Nobelpreisträger Krugman: Deutsche Top-Wirtschaft und Politik zerstört Europa 

"Europa steuert in Zeitlupe auf das Desaster zu, und schuld ist nicht die Peripherie, sondern Deutschland", wettert Krugman in der "New York Times".

 

Zwar stehe außer Frage, dass sich einige Länder wie Griechenland nicht regelkonform verhalten hätten. Aber das wirkliche Problem Europas seien nicht die griechischen Schulden oder die italienischen Altlasten: "Wenn es ein Land gibt, das aus der bisherigen Krise nichts gelernt hat, dann ist das Deutschland."

Krugman befürchtet ein Deflation im Euro-Raum, die an Japans Wirtschaft erinnere. Deutscher Exportüberschuß ist Gift für Europa 

Die Politik von Kanzlerin Angela Merkel und ihrem Finanzminister Wolfgang Schäuble (CDU) hält er für desaströs. Die Forderung Berlins nach mehr Wettbewerbsfähigkeit solle eigentlich nur davon ablenken, dass die deutsche Industrie zulasten der anderen Mitgliedsstaaten immense Exportüberschüsse erwirtschaftet.
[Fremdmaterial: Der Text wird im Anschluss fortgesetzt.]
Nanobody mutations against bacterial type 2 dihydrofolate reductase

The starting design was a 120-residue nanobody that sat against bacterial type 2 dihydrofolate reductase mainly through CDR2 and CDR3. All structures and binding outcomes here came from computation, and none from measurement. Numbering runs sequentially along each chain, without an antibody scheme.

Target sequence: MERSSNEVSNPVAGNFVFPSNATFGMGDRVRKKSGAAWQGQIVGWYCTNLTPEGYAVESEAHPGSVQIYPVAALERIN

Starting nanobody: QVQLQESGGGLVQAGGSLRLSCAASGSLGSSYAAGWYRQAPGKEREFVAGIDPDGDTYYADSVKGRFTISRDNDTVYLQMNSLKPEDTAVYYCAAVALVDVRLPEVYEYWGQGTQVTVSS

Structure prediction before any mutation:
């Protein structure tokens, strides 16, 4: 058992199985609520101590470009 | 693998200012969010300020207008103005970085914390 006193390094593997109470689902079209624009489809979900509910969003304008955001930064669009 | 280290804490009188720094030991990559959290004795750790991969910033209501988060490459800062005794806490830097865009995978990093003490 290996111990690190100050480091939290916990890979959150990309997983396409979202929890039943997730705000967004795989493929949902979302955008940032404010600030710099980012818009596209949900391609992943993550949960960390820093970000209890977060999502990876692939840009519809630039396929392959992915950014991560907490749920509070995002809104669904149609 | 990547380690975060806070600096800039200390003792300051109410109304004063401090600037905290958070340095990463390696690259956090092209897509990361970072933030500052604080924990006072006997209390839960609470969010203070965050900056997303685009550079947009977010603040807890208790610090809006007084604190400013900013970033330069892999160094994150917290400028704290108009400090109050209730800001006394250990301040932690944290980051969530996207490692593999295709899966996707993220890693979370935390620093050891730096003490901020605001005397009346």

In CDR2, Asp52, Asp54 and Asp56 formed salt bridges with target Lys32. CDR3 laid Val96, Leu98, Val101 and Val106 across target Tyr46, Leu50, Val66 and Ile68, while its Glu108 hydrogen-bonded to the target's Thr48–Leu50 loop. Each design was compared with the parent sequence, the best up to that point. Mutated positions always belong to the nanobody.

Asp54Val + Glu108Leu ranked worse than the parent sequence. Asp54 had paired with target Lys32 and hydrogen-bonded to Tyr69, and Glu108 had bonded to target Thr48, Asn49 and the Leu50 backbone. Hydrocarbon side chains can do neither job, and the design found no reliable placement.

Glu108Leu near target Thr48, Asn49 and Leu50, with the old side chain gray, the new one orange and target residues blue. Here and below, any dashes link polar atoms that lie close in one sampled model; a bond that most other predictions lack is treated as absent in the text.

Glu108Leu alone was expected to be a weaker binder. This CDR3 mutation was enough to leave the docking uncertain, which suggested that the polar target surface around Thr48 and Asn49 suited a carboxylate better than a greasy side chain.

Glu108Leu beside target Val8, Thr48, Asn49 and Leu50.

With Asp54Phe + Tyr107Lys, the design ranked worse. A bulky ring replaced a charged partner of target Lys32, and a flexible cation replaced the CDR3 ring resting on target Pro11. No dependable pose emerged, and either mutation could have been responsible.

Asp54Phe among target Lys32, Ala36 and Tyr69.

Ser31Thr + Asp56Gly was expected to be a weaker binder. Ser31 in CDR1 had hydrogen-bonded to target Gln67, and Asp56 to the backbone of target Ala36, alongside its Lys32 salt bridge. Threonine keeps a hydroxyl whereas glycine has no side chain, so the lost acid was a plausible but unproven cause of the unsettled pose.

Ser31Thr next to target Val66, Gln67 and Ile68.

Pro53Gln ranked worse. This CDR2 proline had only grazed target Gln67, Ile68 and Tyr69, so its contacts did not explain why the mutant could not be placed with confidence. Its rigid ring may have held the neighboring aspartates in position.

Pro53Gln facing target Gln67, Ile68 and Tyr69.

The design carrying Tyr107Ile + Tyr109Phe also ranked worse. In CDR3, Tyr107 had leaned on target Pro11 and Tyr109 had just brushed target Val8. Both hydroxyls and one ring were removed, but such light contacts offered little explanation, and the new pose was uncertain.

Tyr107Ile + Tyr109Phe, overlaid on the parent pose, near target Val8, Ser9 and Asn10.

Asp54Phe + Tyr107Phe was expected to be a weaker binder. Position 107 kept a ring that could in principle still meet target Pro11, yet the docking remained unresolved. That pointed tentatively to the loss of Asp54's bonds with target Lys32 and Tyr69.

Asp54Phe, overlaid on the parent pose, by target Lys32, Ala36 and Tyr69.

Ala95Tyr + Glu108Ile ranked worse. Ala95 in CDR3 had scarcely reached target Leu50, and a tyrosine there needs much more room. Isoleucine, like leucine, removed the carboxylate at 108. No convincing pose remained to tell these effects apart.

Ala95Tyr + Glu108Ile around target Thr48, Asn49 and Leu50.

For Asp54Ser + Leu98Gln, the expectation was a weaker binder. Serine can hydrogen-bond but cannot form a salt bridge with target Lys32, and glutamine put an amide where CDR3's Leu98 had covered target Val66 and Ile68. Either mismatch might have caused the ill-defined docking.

Er spricht bewusst von einer "Beggar thy neighbour"-Politik, ein Begriff aus der Großen Depression der 1930er-Jahre.

Doch so verliert die Wirtschaft in Südeuropa weiter an Boden und irgendwann fehlen die Gelder diese Waren in Nord- und Mitteleuropa zu kaufen und das führt dann auch  zur Stagnation der deutschen Wirtschaft und zu einem möglichen massiven Einbruch beim Export. Wichtig ist auch die Stärkung der Binnenachfrage im Lande, damit die Massenkaufkraft steigt. 

Damals hatten die Länder versucht, ihre eigene Wirtschaft über Exporte zulasten der anderen Staaten aus der Krise zu holen.
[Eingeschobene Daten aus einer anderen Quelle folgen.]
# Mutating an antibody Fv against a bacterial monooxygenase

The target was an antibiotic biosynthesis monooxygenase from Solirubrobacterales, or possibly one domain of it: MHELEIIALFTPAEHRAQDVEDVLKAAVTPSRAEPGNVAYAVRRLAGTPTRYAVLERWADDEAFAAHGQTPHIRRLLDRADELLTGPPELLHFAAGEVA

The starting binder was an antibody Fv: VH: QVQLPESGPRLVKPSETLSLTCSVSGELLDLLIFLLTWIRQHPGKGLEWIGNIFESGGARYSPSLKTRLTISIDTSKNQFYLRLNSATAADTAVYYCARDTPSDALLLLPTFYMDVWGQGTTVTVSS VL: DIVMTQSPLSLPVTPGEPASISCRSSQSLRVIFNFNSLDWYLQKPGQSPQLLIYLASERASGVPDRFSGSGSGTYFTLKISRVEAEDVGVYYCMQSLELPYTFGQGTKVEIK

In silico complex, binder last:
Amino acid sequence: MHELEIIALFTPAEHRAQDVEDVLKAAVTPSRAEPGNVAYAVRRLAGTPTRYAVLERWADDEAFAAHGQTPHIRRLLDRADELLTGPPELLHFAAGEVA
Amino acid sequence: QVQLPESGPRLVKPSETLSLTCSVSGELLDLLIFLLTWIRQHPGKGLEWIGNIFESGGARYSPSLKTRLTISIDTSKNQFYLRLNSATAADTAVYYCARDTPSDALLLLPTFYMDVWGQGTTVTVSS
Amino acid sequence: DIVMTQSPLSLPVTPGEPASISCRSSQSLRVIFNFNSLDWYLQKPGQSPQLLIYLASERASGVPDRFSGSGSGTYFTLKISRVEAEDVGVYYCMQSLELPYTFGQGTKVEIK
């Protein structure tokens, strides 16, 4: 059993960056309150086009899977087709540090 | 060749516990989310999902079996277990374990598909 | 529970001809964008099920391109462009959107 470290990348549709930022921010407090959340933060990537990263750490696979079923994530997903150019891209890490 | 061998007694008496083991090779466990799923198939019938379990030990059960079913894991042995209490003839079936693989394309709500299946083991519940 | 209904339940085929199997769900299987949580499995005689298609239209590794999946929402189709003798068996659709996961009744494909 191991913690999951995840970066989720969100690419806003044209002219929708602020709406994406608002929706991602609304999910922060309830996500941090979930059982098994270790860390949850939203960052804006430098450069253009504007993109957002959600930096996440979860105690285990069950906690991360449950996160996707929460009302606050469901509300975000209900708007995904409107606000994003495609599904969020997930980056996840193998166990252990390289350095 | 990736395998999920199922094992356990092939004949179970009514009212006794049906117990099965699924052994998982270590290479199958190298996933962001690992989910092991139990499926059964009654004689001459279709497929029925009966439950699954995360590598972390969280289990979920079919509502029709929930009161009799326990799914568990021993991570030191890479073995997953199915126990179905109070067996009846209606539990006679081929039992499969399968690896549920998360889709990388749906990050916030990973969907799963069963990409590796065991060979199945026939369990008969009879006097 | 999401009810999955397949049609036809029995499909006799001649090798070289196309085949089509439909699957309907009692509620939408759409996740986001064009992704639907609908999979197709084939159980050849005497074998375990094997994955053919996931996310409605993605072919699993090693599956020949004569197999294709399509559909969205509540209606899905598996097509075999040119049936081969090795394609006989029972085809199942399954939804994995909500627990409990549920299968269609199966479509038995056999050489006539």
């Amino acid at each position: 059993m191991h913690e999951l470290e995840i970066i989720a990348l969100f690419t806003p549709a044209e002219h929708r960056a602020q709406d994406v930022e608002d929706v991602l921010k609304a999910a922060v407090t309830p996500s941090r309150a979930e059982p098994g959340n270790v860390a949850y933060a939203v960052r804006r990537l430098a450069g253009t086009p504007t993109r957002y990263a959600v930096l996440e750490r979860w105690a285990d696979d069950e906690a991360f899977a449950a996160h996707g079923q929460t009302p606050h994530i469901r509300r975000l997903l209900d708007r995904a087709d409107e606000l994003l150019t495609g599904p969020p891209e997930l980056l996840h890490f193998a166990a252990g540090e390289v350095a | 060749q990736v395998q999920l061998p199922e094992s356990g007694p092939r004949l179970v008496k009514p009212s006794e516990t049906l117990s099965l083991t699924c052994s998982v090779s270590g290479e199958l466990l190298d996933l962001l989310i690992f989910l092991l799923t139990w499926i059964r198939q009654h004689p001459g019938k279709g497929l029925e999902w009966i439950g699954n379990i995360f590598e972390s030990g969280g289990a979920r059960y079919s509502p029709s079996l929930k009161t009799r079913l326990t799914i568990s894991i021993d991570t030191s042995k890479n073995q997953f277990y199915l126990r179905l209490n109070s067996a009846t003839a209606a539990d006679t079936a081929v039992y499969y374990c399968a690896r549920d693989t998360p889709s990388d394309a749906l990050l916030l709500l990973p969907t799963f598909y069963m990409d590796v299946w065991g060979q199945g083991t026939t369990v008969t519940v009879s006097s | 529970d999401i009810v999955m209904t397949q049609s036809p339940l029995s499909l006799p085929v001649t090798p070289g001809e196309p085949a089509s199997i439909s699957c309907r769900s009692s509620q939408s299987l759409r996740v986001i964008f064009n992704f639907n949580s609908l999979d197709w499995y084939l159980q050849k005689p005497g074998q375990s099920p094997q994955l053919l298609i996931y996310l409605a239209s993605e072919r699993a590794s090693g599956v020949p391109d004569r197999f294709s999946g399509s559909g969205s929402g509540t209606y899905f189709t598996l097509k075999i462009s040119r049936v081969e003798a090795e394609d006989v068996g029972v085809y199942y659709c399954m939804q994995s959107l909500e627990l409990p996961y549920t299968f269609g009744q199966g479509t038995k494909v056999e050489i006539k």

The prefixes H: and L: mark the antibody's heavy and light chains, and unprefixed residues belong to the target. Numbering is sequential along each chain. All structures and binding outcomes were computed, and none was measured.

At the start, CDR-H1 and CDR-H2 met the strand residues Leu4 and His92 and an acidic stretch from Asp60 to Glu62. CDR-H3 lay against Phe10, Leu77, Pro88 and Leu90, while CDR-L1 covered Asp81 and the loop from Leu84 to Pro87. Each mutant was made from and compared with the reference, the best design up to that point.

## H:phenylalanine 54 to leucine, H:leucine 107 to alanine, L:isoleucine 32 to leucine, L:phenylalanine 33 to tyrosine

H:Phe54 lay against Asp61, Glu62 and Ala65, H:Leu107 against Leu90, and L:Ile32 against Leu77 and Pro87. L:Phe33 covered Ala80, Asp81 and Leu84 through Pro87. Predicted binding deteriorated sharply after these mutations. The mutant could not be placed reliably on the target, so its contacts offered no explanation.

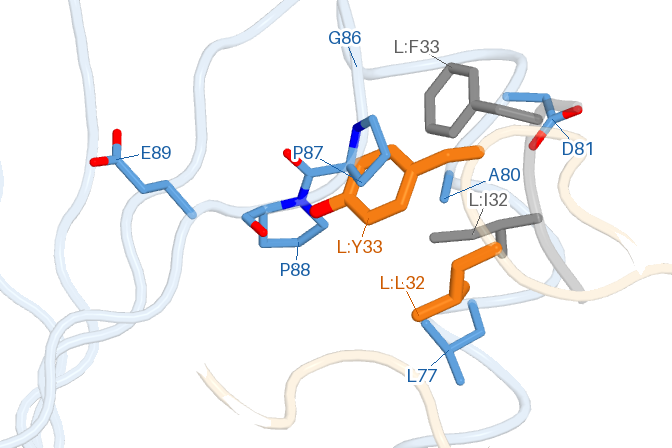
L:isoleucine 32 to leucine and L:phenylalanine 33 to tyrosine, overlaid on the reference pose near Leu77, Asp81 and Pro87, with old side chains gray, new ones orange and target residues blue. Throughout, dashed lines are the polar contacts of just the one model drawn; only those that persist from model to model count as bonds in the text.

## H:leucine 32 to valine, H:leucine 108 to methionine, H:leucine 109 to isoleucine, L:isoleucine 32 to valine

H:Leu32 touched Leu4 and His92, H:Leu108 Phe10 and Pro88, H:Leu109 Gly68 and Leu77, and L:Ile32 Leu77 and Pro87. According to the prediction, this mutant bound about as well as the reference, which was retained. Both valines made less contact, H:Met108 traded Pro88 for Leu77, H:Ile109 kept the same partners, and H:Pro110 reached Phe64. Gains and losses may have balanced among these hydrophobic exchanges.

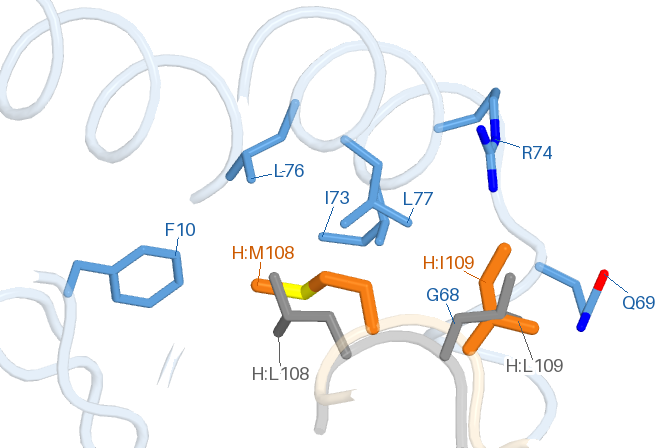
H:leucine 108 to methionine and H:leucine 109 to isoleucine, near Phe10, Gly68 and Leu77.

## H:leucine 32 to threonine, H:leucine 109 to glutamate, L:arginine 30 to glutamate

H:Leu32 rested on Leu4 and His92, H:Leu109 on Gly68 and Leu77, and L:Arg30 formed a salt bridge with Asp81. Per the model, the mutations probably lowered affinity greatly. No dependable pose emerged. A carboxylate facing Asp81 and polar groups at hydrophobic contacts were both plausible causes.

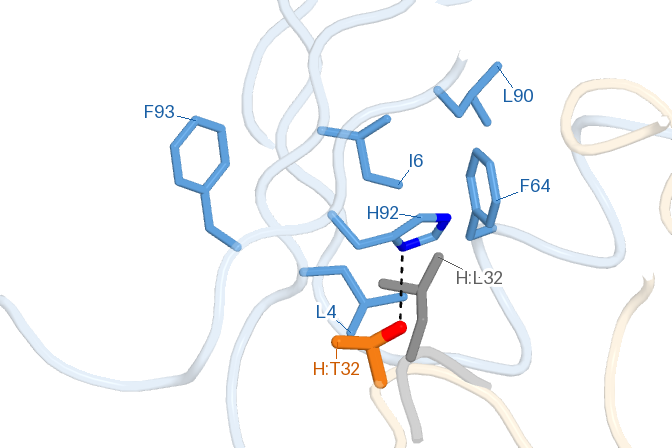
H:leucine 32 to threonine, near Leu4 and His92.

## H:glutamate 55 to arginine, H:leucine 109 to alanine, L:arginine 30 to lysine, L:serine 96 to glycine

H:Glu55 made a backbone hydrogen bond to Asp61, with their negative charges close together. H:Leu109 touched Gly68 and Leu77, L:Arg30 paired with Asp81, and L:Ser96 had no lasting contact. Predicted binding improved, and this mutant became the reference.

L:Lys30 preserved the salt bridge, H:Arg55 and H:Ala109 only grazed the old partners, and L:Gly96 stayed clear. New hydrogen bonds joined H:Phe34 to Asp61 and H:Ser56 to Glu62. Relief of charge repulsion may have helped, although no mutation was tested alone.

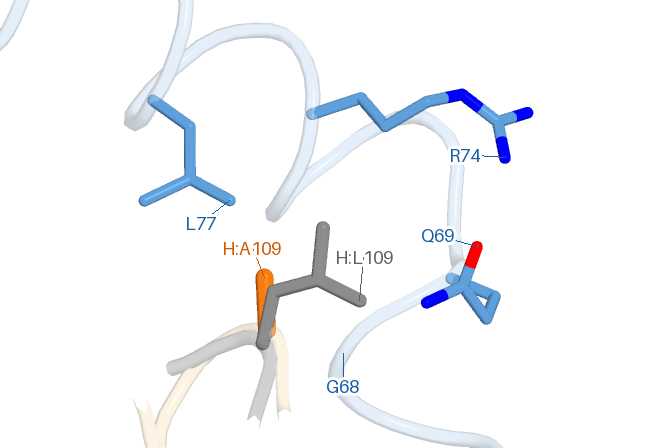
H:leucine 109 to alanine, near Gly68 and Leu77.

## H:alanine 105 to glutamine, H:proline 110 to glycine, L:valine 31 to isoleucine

Krugman ist mit dieser Meinung nicht alleine. Gerade unter ausländischen Ökonomen sorgt die harte deutsche Haltung gegenüber den europäischen Nachbarn immer wieder für Kopfschütteln. Einig sind sich die Experten auch darin, dass es Europa weitaus besser gehen würde, wenn Deutschland sich statt um die Staatsfinanzen der anderen eher darum kümmern würde, die eigenen hohen Exportüberschüsse abzubauen.

"Die Euro-Zone sieht sich größeren Herausforderungen gegenüber als Japan zu Beginn der verlorenen Dekaden", meint etwa Jacques Cailloux, Chefökonom Europa bei Nomura. Die von Deutschland verordnete Austeritätspolitik mache es praktisch unmöglich, dass der Staat die Nachfrageausfälle der Privatwirtschaft kompensiert. "Europa hat keinerlei Vorkehrungen getroffen, um sich gegen eine mögliche Deflation zu schützen."

Andere Spitzenökonomen wie der Citi-Chefökonom Willem Buiter sehen die Euro-Zone auf eine jahrelange Stagnation zusteuern, wenn sich nichts Wesentliches am Kurs ändere.

"Was wir momentan beobachten, ist die zerstörerische Kraft schlechter Ideen", warnt der Nobelpreisträger. Auch der  Rest Europas habe in den fatalen Sermon vom Sparen selbst in schlechten Zeiten schließlich längst mit eingestimmt. "Man muss sich schon fragen, wann Europa endlich der Realität ins Auge blickt", schreibt Krugman. Und meint damit auch – endlich auf einen wie ihn hören wird.